▸ **TASK ITEM**
Every line in the entries where "against" is found should be copied.

[DATA TO EXAMINE Boundary: Start]

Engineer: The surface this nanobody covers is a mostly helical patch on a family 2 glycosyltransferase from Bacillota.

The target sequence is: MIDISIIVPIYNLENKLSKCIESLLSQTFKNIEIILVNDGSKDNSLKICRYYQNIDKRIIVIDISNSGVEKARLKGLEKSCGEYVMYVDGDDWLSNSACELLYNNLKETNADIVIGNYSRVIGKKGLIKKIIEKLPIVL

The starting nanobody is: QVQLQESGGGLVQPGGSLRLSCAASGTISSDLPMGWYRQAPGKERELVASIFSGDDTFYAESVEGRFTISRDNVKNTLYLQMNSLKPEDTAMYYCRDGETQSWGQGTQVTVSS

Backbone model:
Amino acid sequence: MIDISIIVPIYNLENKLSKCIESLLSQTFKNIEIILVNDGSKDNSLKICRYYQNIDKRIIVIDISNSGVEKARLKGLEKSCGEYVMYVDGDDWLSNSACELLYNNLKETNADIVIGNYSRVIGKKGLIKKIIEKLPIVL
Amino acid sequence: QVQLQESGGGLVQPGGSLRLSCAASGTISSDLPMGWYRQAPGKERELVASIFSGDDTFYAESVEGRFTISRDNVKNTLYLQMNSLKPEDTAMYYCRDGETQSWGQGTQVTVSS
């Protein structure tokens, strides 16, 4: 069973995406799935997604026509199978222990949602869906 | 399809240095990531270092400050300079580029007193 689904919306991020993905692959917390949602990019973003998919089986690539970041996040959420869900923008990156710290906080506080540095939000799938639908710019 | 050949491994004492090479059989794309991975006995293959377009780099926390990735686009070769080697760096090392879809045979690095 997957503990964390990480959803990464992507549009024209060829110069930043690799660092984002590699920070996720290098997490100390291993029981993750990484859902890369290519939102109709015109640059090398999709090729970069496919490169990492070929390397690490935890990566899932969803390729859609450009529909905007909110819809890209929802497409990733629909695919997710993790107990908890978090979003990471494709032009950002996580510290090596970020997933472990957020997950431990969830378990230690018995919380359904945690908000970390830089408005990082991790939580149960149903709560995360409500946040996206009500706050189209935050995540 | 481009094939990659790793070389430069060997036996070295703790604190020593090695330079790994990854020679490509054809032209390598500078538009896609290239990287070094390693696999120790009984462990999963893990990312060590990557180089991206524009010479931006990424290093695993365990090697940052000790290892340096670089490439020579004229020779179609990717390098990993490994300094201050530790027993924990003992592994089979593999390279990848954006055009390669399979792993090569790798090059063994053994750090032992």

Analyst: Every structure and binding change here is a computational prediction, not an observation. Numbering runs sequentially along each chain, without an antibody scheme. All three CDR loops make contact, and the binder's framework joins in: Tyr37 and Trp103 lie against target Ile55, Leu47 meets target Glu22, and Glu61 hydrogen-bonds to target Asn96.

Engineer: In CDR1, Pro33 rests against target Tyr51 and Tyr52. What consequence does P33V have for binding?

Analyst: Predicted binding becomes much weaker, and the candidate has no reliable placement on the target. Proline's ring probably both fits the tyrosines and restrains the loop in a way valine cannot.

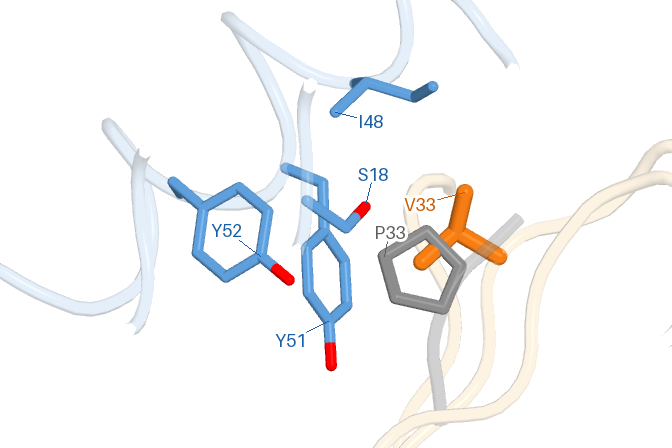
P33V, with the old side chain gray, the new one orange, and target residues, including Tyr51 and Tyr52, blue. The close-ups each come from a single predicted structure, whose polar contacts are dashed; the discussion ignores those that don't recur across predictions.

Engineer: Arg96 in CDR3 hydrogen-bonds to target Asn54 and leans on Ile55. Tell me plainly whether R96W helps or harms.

[DATA TO EXAMINE Boundary: End]

▸ **SOLUTION TO THE EXERCISE**
Analyst: Every structure and binding change here is a computational prediction, not an observation. Numbering runs sequentially along each chain, without an antibody scheme. All three CDR loops make contact, and the binder's framework joins in: Tyr37 and Trp103 lie against target Ile55, Leu47 meets target Glu22, and Glu61 hydrogen-bonds to target Asn96.
Engineer: In CDR1, Pro33 rests against target Tyr51 and Tyr52. What consequence does P33V have for binding?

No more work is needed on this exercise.